Larkin thanked his parents and former teammates including Pete Rose, Eric Davies, Dave Parker, Buddy Bell and Dave Concepcion in his speech.
“My inclusion in the Hall of Fame is the ultimate validation,” Larkin said. “I want to thank you all for helping me along the way.”
Larkin, who was on the ballot for the third year, garnered 62 percent of votes in 2011, a year after receiving 52 percent. Nominees need at least 75 percent approval for induction and this is the fourth time in seven years that only one player was voted into the hall by the writers’ association.
In a career spent entirely with the Reds, Larkin had 2,340 hits, 198 home runs and stole 379 bases to go with a .295 batting average. In 1990, he batted .353 to help the Reds win the World Series. Larkin, 48, joins former catcher Johnny Bench as the only two players who spent their entire careers with the Reds to be elected.
“I am so looking forward to being part of that elite team, reaching baseball immortality,” Larkin said in January after he was elected. “I am so phenomenally proud.”
Santo, a nine-time All-Star who battled diabetes throughout his career, died in December 2010 at the age of 70. He had 342 home runs and won five Gold Gloves for his defense while playing for the Chicago Cubs and White Sox from 1960 through 1974.

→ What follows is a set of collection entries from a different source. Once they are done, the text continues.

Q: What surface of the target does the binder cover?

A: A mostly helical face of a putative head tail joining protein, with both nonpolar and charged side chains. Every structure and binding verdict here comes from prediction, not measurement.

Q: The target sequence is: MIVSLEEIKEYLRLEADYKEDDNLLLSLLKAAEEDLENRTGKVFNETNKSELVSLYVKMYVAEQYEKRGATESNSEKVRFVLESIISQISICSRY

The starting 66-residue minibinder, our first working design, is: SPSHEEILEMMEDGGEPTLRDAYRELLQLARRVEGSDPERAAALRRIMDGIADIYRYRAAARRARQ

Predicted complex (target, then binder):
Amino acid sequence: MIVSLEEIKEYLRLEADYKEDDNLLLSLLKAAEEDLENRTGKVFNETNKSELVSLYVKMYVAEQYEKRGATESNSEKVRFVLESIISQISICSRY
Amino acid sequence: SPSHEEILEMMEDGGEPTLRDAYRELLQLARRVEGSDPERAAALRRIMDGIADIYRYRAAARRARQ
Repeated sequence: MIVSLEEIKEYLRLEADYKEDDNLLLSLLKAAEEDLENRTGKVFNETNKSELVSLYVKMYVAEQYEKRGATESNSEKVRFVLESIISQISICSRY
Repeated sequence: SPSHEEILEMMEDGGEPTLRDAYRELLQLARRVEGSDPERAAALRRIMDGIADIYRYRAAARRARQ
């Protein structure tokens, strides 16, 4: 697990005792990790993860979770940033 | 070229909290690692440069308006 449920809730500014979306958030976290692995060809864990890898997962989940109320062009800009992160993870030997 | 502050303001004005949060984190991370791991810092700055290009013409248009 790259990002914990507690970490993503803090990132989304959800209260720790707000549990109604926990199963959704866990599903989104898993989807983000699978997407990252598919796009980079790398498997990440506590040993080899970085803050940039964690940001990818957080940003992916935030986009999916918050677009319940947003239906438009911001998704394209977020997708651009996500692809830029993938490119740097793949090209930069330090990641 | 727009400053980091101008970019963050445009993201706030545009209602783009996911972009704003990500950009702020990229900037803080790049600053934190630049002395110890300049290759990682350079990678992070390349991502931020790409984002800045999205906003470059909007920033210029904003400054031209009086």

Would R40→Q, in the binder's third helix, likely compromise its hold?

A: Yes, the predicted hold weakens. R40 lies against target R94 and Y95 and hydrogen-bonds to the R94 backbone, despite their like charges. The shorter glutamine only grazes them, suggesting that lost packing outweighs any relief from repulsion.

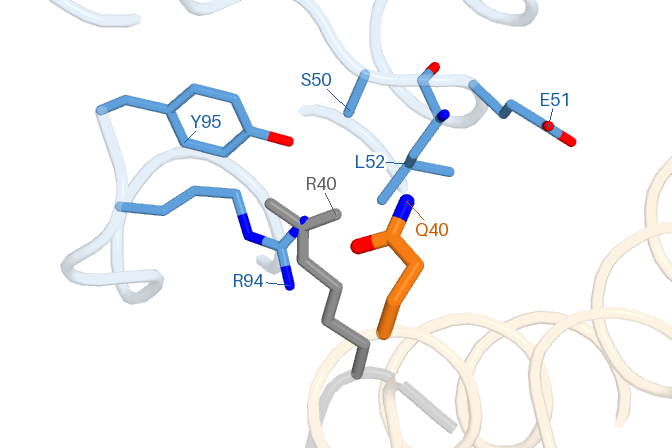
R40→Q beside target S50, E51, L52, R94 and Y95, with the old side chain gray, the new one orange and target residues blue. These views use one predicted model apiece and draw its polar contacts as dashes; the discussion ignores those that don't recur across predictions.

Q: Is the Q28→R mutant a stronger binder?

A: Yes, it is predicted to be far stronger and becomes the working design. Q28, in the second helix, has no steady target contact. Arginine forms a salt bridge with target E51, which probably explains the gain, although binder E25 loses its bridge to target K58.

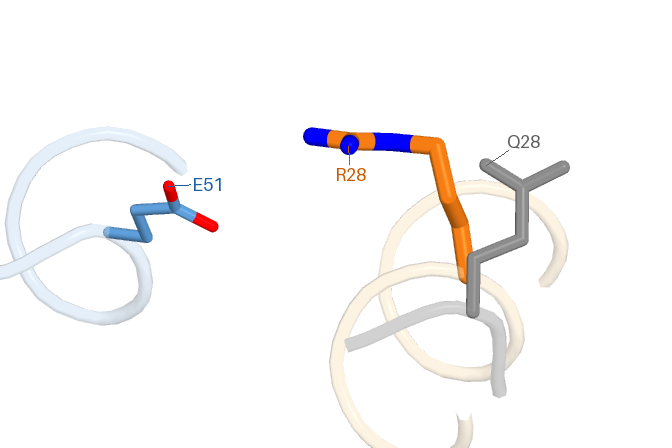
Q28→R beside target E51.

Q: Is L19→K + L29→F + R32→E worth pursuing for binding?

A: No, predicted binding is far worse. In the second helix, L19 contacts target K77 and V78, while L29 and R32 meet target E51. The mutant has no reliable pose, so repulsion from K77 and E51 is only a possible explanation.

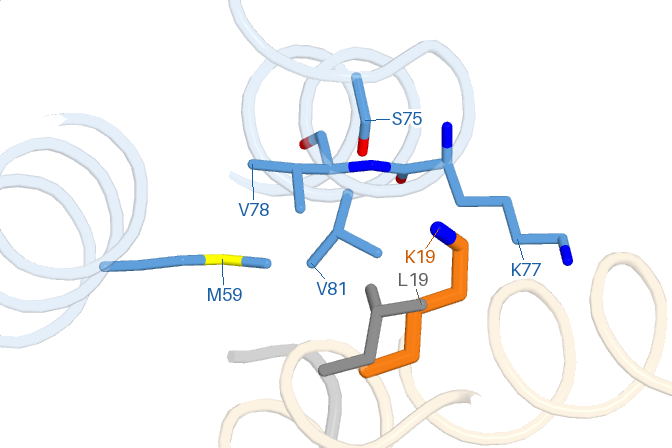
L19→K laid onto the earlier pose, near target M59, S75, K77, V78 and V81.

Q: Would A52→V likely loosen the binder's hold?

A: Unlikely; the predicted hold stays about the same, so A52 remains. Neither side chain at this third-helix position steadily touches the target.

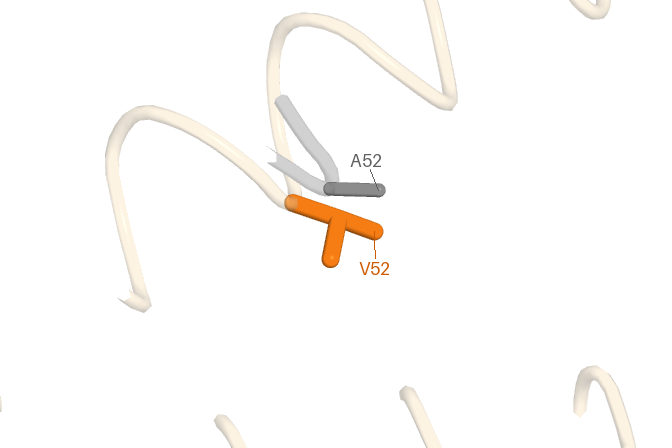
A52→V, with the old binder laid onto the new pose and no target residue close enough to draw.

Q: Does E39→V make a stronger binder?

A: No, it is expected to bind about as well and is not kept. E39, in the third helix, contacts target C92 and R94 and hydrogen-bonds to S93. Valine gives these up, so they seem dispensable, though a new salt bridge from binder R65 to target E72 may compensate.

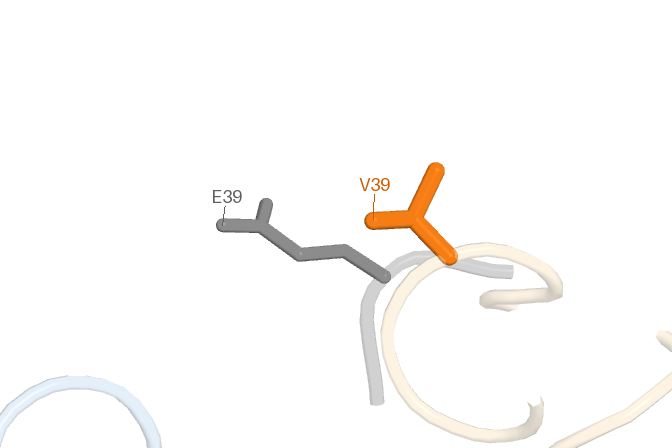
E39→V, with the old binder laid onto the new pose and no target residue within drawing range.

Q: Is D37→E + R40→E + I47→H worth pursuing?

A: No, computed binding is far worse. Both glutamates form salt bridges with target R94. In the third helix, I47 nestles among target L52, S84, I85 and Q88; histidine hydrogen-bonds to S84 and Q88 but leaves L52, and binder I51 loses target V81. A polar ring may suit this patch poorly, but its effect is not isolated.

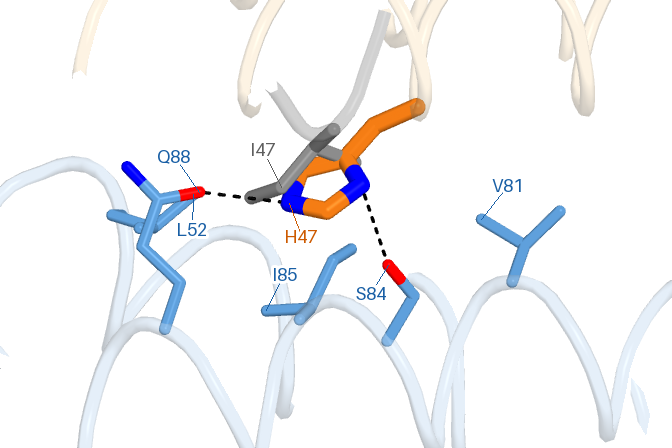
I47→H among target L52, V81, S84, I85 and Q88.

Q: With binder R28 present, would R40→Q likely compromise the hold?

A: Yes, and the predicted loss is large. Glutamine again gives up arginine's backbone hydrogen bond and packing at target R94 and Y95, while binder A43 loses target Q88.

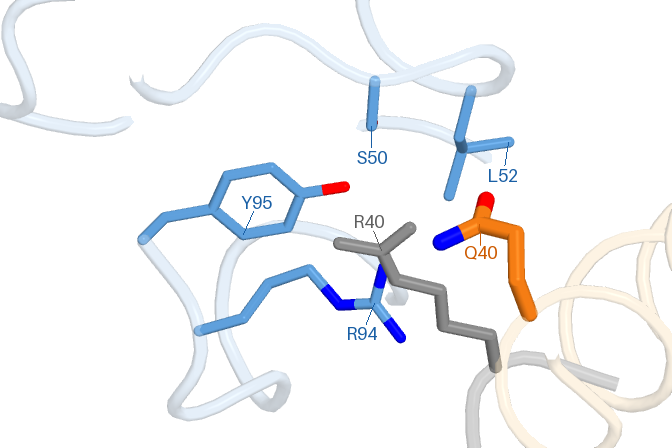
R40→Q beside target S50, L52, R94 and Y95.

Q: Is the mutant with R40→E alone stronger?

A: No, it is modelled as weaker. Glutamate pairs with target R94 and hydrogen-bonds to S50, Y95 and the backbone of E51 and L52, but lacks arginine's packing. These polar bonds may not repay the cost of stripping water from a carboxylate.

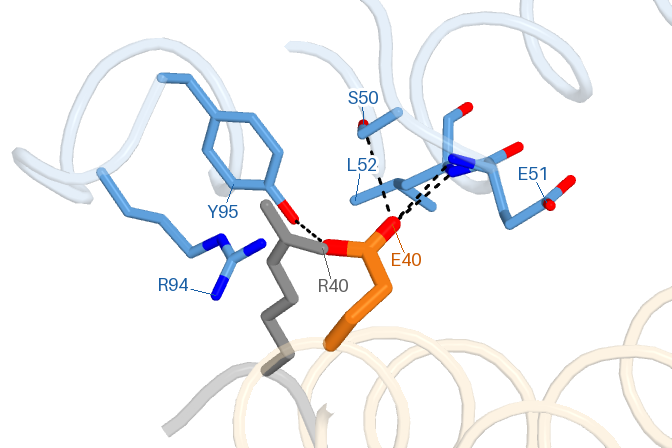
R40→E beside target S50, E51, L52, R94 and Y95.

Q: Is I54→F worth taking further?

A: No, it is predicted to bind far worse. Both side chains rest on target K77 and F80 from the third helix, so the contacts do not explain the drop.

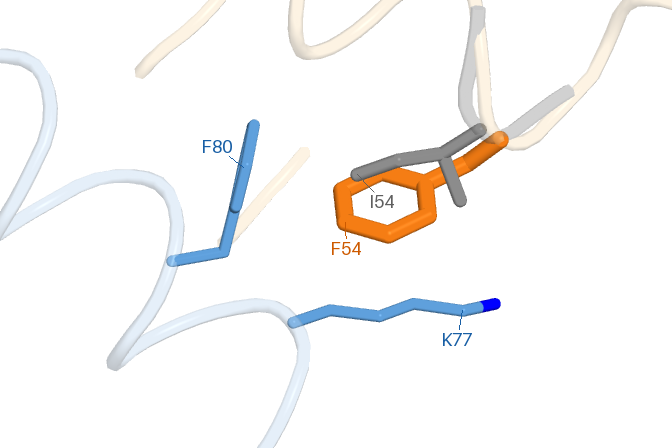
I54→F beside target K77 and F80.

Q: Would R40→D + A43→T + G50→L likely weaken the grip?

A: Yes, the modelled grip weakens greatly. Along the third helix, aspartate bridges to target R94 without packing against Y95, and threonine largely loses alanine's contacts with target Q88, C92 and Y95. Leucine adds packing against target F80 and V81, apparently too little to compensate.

“This is not a sad day,” Vicki Santo said in her acceptance speech on behalf of her late husband. “This is a very happy day. It’s an incredible day for an incredible man, a man who lived an extraordinary life to its fullest.”
Former New York Yankees center fielder Bernie Williams, who was on the ballot for the first time, received 10 percent of the vote, while 20-year veteran Ruben Sierra drew no votes and was removed from the list.
Jack Morris received 67 percent, while Jeff Bagwell (56 percent), Lee Smith (51 percent), Tim Raines (49 percent), Edgar Martinez (37 percent), Alan Trammell (37 percent), Fred McGriff (24 percent), Larry Walker (23 percent) and Mark McGwire (20 percent) also came up short.
Next year’s class of new candidates will include Barry Bonds, the major league career home run leader and seven-time NL MVP, and Roger Clemens, a 300-game winner and record seven-time recipient of his league’ of his league’s Cy Young Award as the best pitcher.
Bonds was convicted of obstructing a federal investigation into steroid use in baseball and Clemens last month was found not guilty of lying to Congress about his use of performance- enhancing drugs.